Exercise directions: Your job with the data below is to output exactly the lines from the one holding "Reply: All structures" down to the one holding "User: What does Lys39Asp do to the binder?", both included, and no others.

Supplied entries:
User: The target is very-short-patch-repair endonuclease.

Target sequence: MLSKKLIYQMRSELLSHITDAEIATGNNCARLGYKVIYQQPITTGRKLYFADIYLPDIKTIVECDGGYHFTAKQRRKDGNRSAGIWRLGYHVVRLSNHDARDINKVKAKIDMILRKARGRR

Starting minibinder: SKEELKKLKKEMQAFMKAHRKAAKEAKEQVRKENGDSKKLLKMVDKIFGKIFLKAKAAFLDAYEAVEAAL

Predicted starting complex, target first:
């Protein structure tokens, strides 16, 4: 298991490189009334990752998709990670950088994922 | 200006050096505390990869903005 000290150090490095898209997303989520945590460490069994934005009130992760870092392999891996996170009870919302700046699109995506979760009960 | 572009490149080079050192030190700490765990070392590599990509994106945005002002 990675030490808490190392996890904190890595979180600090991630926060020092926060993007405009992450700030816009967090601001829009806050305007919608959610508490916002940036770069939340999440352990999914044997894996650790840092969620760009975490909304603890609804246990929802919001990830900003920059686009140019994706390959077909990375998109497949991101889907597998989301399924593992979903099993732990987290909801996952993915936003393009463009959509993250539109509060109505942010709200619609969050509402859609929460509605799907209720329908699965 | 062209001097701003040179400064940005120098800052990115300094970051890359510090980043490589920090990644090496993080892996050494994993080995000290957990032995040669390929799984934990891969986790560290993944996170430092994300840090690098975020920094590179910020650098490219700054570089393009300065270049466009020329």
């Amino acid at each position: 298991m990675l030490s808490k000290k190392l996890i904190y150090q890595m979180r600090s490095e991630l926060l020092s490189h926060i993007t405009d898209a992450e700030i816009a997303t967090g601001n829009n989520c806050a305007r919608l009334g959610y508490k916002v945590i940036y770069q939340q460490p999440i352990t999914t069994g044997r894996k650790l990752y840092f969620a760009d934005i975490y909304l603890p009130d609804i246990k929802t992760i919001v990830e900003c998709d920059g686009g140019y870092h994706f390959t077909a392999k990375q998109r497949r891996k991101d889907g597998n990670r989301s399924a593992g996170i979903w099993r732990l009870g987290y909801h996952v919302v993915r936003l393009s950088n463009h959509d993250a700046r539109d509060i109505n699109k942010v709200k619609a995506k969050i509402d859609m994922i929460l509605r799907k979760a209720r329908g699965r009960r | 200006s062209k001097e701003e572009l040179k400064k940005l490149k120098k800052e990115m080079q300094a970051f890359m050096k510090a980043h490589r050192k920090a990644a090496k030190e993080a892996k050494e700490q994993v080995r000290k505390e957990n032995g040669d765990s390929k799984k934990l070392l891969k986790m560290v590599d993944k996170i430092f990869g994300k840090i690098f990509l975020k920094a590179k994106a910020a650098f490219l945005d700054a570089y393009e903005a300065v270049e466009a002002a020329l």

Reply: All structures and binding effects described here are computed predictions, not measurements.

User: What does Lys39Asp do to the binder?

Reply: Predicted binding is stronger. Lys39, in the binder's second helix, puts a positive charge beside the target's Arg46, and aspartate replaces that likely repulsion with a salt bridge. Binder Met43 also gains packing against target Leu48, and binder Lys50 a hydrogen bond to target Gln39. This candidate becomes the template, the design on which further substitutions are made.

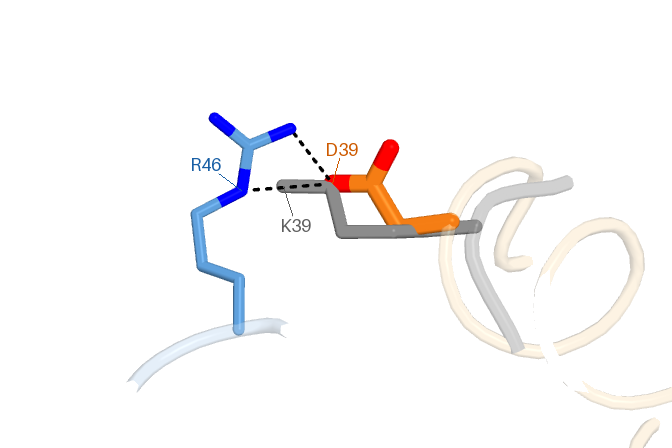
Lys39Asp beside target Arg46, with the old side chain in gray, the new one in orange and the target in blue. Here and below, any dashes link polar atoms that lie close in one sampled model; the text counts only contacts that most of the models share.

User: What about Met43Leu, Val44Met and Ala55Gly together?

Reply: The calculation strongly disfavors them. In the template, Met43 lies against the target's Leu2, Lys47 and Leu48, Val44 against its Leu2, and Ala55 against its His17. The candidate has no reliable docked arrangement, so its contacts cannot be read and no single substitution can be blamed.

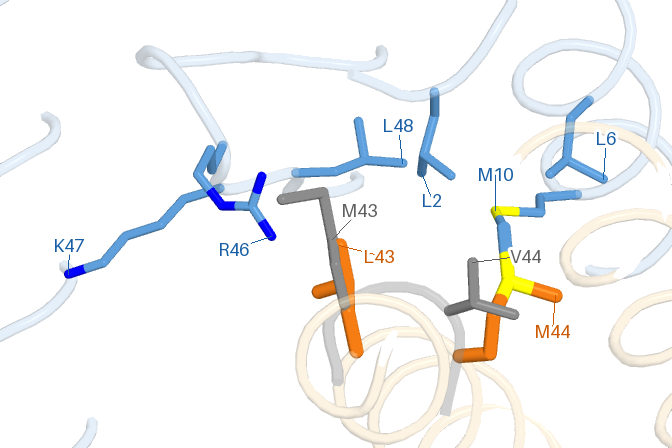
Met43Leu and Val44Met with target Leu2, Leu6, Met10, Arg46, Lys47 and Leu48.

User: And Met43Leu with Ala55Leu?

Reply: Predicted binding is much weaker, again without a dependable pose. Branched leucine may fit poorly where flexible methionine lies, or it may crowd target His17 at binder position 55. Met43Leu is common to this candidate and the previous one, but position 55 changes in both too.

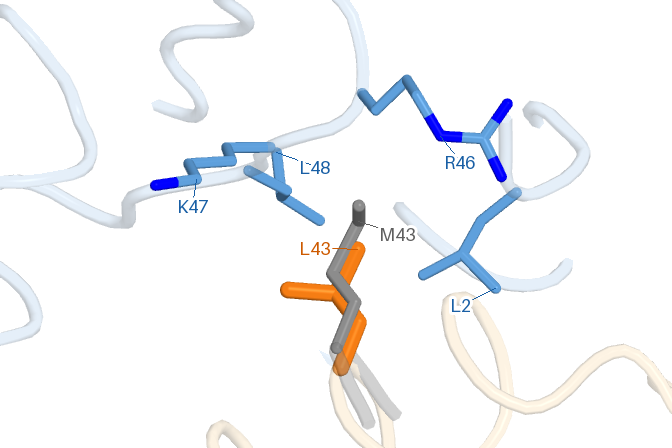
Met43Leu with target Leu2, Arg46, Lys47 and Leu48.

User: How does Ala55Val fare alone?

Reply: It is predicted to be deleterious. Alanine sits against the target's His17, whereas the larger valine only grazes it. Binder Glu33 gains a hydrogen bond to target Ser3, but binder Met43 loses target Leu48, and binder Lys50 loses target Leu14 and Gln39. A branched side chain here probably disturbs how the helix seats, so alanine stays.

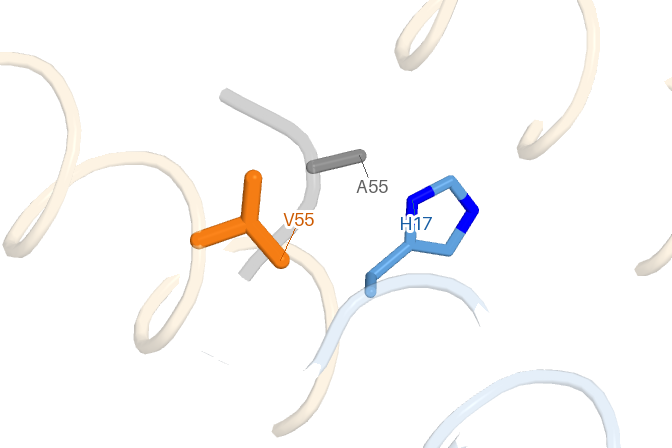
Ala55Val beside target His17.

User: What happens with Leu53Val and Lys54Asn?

Exercise result:
Reply: All structures and binding effects described here are computed predictions, not measurements.

User: What does Lys39Asp do to the binder?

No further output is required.